> **ACTIVITY**
Provide the count of lines below where "lost" occurs, with no other output.
══════════
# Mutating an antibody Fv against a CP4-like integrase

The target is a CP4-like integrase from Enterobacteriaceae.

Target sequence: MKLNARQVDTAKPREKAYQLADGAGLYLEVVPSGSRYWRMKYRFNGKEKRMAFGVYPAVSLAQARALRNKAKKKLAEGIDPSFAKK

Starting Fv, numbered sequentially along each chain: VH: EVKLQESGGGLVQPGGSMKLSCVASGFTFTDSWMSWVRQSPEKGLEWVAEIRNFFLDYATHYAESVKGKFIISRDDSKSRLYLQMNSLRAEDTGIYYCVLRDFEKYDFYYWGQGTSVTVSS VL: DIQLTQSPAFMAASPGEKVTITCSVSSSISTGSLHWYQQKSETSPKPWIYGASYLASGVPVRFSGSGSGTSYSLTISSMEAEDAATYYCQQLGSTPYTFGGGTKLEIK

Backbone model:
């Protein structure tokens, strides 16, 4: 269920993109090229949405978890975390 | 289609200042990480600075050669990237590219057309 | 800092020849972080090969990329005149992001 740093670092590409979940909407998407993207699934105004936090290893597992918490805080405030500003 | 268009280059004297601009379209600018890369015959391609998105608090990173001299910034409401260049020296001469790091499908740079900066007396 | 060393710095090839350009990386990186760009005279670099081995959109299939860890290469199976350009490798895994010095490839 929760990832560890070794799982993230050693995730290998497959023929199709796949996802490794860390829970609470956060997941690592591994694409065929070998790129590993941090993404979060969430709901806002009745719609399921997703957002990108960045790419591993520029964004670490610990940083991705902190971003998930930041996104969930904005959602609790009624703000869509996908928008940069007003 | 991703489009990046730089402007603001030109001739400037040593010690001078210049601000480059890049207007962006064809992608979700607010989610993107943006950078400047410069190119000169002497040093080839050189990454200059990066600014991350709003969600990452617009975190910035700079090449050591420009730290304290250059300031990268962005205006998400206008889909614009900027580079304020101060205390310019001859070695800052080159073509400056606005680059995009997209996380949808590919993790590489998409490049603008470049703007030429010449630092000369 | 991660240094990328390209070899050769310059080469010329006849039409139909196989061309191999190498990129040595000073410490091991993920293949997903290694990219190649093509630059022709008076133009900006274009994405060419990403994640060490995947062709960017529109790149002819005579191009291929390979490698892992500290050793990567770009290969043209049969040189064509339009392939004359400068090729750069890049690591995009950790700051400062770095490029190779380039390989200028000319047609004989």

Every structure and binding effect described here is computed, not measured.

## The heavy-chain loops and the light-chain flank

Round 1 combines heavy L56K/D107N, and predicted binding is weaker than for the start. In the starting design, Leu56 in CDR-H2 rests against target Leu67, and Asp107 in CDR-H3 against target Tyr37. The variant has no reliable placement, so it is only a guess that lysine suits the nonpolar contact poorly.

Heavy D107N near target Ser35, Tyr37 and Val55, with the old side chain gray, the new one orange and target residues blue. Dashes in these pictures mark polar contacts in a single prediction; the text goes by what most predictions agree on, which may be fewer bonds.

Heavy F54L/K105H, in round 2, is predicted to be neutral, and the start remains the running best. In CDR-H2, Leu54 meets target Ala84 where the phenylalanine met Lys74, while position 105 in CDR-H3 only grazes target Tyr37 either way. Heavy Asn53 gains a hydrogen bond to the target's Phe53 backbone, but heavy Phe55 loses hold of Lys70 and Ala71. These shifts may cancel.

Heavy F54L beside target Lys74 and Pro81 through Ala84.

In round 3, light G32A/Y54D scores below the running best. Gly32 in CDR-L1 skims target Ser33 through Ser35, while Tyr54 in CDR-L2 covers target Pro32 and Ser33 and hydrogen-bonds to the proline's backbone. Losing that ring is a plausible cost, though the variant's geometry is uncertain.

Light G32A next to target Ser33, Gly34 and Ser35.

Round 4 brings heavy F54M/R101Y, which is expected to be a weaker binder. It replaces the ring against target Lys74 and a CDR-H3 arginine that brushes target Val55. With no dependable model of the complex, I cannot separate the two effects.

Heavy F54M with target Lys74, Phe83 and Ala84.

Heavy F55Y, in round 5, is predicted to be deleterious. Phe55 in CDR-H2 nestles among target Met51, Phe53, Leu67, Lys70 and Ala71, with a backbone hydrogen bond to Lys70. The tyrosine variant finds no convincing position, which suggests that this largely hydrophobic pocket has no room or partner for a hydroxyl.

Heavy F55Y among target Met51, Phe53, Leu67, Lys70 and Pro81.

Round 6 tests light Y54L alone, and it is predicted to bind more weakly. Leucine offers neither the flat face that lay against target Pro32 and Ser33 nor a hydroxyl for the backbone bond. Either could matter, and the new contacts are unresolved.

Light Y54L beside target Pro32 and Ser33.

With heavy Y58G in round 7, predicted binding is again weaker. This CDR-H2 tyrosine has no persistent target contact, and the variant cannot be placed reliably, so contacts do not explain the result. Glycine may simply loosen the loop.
══════════
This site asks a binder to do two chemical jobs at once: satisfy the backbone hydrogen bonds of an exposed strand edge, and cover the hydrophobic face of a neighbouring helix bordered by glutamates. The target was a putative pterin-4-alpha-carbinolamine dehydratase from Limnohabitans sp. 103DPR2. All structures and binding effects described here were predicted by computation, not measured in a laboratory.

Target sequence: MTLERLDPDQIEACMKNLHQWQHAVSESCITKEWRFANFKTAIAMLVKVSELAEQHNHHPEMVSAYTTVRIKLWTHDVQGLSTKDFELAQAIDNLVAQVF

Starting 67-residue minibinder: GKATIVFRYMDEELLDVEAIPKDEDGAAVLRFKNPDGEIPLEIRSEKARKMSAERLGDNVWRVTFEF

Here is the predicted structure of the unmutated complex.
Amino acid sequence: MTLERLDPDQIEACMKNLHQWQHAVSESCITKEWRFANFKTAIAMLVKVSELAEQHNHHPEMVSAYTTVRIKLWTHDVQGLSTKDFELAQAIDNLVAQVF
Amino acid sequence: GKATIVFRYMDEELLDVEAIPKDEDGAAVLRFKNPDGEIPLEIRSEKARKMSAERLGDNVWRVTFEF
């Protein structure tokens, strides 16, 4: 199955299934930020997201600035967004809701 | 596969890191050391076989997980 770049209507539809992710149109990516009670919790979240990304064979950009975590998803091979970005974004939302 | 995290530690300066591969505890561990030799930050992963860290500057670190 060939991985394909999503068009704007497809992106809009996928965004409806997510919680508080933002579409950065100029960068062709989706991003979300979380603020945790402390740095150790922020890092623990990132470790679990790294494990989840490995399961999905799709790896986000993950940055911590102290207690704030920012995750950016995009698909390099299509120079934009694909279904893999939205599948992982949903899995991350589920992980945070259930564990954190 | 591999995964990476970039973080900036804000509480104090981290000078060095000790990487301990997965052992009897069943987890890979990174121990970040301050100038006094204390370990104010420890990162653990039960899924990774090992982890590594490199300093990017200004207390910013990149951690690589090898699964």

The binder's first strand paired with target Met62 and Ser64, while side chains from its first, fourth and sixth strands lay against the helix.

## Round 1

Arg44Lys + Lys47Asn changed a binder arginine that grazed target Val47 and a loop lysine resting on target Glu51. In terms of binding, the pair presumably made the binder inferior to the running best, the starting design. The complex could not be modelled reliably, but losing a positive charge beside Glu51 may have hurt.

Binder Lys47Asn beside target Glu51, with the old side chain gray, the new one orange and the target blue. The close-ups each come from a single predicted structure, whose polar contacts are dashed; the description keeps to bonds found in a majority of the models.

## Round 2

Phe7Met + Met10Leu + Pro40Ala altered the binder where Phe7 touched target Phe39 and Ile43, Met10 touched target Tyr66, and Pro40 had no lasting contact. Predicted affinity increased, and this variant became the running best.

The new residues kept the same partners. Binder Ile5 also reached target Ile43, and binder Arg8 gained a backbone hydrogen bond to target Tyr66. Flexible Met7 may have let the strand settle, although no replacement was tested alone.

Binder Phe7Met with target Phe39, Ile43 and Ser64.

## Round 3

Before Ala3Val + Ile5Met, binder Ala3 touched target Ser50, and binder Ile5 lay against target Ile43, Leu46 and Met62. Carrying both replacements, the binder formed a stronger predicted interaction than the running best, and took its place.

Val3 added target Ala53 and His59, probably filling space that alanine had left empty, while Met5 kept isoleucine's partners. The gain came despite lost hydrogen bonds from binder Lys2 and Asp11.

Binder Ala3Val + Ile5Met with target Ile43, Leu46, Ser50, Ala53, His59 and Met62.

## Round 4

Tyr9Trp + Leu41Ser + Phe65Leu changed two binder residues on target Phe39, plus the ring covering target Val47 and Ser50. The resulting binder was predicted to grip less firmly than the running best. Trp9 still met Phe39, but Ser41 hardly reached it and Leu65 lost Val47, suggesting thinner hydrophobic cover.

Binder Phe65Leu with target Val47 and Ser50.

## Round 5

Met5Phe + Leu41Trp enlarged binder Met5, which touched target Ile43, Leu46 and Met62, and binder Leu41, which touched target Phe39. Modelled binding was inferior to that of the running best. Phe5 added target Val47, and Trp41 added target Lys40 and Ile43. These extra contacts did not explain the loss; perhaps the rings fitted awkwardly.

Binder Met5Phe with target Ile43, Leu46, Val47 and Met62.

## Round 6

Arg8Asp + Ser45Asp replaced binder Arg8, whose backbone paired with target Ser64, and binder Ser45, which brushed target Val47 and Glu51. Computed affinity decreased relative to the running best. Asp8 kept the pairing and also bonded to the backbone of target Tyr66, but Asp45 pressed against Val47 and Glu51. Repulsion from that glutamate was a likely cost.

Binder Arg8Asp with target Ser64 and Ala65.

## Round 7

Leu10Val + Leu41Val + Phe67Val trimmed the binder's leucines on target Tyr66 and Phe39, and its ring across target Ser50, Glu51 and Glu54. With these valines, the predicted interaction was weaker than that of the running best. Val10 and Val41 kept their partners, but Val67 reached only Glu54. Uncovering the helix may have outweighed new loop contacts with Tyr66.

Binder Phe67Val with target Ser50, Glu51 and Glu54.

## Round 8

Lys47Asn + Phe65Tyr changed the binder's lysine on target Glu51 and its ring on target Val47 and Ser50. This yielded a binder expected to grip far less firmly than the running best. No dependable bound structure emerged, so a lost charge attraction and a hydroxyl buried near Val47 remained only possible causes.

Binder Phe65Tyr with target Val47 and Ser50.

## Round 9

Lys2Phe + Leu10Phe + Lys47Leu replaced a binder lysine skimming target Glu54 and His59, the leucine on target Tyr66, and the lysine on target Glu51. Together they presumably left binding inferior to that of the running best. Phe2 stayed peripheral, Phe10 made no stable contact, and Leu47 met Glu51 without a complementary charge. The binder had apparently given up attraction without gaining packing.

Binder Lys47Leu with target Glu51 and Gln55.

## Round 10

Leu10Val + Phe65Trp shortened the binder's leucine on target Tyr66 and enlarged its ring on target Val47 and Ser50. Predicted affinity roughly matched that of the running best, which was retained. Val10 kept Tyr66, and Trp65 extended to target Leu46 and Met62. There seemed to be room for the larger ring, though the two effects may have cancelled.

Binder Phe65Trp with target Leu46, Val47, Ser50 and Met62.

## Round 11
══════════
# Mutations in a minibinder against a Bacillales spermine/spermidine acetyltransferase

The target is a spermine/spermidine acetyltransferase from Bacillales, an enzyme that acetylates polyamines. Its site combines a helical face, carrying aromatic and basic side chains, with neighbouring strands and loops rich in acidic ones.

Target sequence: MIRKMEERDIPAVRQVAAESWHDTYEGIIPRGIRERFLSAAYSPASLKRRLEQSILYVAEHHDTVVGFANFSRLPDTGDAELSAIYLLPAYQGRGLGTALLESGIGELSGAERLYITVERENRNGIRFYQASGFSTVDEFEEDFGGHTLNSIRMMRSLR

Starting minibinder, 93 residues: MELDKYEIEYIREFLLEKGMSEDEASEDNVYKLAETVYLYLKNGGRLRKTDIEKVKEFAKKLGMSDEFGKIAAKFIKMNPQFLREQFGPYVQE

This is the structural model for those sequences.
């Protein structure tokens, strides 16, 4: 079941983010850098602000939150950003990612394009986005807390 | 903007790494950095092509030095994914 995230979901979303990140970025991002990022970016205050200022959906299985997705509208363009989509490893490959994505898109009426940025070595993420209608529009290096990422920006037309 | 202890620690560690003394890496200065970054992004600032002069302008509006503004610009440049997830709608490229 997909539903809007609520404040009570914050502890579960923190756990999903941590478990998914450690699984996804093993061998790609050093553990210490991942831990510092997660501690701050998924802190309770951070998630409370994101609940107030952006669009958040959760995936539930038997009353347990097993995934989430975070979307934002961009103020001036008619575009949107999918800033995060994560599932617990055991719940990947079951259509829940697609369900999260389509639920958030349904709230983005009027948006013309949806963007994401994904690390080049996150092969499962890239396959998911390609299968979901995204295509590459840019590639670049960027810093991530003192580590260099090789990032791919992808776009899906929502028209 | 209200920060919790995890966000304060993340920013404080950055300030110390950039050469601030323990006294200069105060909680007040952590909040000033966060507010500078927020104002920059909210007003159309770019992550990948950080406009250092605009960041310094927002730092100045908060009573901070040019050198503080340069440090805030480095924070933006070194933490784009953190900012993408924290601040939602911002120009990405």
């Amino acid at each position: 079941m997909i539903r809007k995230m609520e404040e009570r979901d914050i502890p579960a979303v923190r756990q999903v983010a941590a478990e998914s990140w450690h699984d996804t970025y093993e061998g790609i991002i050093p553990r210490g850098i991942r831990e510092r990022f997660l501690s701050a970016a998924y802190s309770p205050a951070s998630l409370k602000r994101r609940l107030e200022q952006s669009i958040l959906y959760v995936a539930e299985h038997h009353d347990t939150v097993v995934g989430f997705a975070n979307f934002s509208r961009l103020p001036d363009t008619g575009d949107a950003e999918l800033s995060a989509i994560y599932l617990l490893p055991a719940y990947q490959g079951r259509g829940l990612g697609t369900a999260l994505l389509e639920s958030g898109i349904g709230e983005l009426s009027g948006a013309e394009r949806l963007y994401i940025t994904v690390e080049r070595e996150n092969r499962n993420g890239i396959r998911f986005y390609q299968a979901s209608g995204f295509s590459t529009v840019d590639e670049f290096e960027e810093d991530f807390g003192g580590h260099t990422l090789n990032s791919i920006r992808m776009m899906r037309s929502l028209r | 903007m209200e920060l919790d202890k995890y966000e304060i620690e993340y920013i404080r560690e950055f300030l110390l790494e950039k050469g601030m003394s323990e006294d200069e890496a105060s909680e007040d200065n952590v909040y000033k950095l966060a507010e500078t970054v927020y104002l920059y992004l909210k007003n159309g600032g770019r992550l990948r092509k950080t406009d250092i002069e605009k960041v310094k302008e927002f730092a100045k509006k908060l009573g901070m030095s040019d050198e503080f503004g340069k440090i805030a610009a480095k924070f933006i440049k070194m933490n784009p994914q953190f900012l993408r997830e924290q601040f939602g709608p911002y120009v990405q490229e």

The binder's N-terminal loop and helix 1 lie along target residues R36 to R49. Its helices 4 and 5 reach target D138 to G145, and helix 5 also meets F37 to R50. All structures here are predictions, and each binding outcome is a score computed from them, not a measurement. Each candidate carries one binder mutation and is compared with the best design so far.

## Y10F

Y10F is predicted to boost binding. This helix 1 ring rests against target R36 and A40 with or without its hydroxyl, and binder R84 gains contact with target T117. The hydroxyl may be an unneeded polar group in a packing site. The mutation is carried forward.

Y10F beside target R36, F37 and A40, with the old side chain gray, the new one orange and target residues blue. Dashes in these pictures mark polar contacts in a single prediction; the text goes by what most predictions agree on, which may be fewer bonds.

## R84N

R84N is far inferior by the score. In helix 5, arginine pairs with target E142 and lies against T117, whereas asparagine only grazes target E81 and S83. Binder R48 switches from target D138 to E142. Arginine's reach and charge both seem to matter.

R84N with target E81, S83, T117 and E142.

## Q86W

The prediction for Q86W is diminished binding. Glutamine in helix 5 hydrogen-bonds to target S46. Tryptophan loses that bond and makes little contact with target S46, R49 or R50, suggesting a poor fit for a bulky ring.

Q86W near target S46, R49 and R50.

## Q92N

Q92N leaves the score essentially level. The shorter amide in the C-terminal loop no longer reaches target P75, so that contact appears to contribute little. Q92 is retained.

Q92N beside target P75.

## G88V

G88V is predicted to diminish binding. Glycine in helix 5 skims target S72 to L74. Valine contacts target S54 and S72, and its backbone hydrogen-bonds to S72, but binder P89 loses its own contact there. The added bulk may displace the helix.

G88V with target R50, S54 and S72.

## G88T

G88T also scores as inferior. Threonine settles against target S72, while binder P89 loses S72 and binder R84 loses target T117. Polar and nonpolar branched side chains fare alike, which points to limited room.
══════════
> **RESULT OF THE EXERCISE**
3